Publieke ruimtes zijn plekken waar alledaagse ontmoetingen, tijdelijk verblijf en betekenisvolle ervaringen samenkomen. In steden en dorpen worden deze plekken steeds belangrijker als omgevingen voor contact, gastvrijheid en herkenning – voor zowel bewoners als bezoekers. Tegelijkertijd staan deze ruimtes onder druk door verstedelijking en maatschappelijke ontwikkelingen. Hoe mensen zulke plekken beleven, beïnvloedt of zij zich welkom voelen, verbinding ervaren of juist wegblijven. In een tijd waarin verblijfskwaliteit, gastvrijheid en sociale cohesie centraal staan, maar praktische sturingsmiddelen vaak ontbreken, groeit de behoefte aan toepasbare manieren om gedrag en beleving te begrijpen en bewust vorm te geven. Dit PD-traject ontwikkelt een belevings- en gedragsgerichte methodiek voor het creëren van publieke ruimtes die uitnodigen tot verblijf, interactie en herkenning. In samenwerking met ontwerpers, beleidsmakers, onderzoekers en gebruikers worden 4 tot 6 concrete instrumenten ontwikkeld en getest, waarbij de gemeente Deventer fungeert als pilotomgeving. Deze ondersteunen professionals bij het afstemmen van ruimtelijke keuzes op gedrag en beleving, met aandacht voor routing, sfeer, verblijfskwaliteit en sociale dynamiek. De instrumenten worden toegepast in uiteenlopende omgevingen – van binnenstad tot buurtplein, inclusief locaties met een toeristische of recreatieve functie – en sluiten aan bij opgaven rond gastvrijheid, leefbaarheid en betekenisvolle stedelijke ervaringen. De aanpak combineert ontwerpgericht onderzoek met veranderkundige inzichten en bouwt voort op disciplines als sociologie, omgevingspsychologie, placemaking en hospitality design.
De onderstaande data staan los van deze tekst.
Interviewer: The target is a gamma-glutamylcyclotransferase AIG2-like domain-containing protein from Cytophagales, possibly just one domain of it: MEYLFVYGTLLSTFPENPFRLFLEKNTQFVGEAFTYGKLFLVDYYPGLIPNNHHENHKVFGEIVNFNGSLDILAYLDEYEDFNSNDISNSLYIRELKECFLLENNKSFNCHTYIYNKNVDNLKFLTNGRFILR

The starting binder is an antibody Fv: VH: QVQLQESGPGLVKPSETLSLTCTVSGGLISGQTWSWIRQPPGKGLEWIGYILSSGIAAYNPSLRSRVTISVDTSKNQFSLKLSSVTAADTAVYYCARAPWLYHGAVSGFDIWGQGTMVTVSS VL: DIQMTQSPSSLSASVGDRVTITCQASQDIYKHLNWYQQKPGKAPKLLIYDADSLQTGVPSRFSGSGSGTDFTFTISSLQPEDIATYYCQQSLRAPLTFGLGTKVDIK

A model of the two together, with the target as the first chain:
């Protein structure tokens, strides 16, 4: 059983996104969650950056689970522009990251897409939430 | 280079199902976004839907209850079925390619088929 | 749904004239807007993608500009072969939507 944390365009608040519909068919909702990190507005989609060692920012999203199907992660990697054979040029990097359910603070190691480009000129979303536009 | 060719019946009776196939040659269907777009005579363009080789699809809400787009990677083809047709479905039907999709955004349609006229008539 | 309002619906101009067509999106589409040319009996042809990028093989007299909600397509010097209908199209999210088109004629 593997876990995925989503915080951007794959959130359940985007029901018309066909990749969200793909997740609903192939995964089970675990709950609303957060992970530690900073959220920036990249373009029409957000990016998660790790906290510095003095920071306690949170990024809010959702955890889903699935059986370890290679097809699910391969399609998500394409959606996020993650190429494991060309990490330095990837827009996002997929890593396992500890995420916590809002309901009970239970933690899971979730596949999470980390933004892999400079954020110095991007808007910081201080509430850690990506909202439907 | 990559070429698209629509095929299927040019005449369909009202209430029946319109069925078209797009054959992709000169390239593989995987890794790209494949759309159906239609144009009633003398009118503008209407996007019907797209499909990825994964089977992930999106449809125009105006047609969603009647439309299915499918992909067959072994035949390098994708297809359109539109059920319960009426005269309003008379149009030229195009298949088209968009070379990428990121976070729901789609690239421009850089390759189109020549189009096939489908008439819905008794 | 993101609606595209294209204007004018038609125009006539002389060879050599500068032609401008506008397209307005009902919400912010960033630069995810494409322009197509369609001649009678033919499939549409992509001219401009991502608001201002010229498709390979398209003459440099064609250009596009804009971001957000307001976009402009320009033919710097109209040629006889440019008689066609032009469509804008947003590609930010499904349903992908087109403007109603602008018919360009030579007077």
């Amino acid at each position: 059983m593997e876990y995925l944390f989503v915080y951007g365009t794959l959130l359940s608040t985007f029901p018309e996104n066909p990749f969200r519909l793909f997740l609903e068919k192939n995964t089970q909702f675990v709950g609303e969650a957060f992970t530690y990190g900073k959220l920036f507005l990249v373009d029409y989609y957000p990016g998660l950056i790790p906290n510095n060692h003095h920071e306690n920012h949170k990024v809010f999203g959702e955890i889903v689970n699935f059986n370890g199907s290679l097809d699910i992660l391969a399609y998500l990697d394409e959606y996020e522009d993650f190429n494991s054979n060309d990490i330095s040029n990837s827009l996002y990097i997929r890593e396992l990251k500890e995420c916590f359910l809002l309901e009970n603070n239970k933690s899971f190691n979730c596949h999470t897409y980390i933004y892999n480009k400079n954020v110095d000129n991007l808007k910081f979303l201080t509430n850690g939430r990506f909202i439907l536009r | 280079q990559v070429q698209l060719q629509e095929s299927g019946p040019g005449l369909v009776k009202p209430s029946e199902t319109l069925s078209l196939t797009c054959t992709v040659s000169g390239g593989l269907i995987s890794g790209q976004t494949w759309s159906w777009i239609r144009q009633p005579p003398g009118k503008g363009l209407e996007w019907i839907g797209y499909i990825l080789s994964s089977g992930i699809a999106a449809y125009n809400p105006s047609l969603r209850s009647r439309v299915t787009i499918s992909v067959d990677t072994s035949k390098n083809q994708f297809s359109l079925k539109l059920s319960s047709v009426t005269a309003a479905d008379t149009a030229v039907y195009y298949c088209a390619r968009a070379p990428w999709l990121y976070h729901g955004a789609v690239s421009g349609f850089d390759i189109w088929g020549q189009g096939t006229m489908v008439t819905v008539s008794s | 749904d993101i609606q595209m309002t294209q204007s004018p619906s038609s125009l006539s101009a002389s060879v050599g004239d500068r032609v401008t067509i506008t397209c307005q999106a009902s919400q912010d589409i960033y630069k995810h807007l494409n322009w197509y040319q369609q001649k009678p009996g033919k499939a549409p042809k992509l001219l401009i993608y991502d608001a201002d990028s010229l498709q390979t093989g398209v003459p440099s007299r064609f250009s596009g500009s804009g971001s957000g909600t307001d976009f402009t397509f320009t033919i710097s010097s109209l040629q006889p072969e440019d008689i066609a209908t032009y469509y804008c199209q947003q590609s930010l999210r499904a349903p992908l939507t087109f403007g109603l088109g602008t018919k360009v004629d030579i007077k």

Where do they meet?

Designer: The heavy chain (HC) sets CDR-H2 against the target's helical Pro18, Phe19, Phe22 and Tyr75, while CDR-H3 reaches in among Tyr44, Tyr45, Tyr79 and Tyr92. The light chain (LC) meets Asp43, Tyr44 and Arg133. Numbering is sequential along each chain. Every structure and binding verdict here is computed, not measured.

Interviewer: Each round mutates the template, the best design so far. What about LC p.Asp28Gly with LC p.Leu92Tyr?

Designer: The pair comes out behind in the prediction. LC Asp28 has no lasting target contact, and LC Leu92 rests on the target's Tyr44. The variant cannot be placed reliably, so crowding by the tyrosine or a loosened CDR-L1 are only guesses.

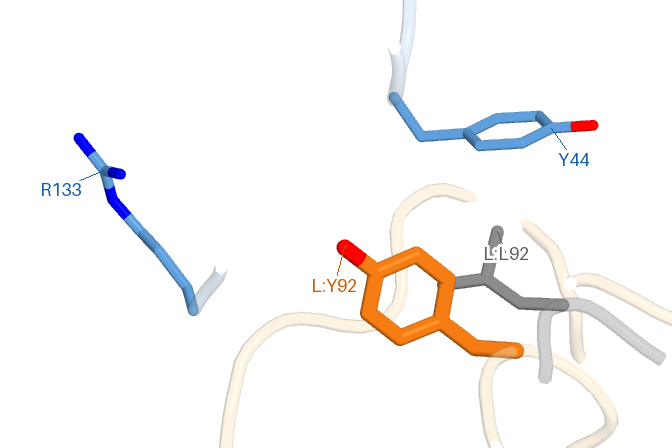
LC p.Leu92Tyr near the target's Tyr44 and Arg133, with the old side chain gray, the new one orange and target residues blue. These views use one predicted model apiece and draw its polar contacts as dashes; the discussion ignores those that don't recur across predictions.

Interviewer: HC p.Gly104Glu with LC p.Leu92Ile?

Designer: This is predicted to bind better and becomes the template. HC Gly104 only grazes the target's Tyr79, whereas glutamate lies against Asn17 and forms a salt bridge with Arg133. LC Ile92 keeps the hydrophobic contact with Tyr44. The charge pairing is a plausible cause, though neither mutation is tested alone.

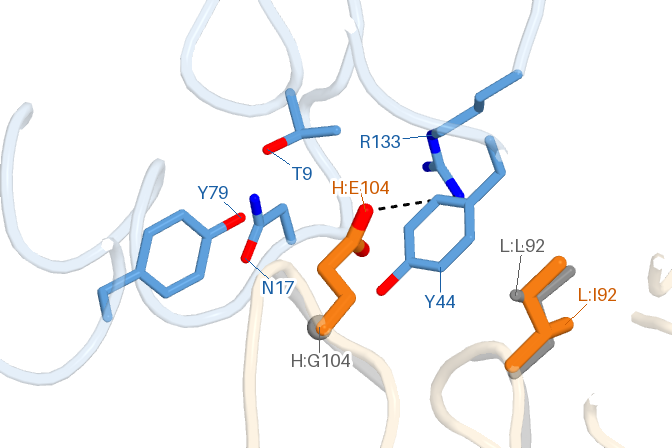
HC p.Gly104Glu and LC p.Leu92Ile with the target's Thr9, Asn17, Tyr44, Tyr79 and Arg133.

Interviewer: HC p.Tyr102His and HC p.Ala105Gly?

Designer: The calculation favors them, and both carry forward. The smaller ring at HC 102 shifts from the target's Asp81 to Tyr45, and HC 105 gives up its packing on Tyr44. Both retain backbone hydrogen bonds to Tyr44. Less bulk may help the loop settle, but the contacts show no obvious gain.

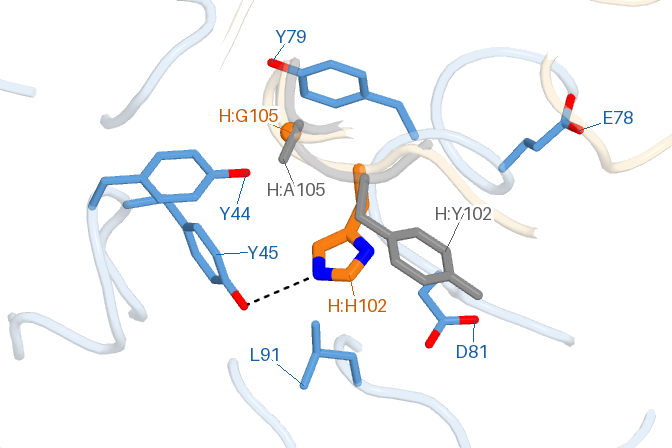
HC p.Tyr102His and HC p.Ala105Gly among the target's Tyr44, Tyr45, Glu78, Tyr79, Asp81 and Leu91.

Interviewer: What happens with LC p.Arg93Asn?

Door co-creatie ontstaat een aanpak die niet alleen theoretisch onderbouwd is, maar ook praktisch bruikbaar voor professionals die werken aan betekenisvolle publieke plekken. De methodiek wordt geïntegreerd in bestaande werkprocessen en gedeeld via onderwijs, kennispartners en netwerken. Zo ontstaat een schaalbare benadering voor het vormgeven van ruimtes waar mensen zich welkom voelen, langer verblijven en zich verbonden voelen. Daarmee draagt het traject bij aan toekomstbestendige publieke omgevingen waarin beleving en gedrag niet aanvullend zijn, maar volwaardig onderdeel van ruimtelijke keuzes.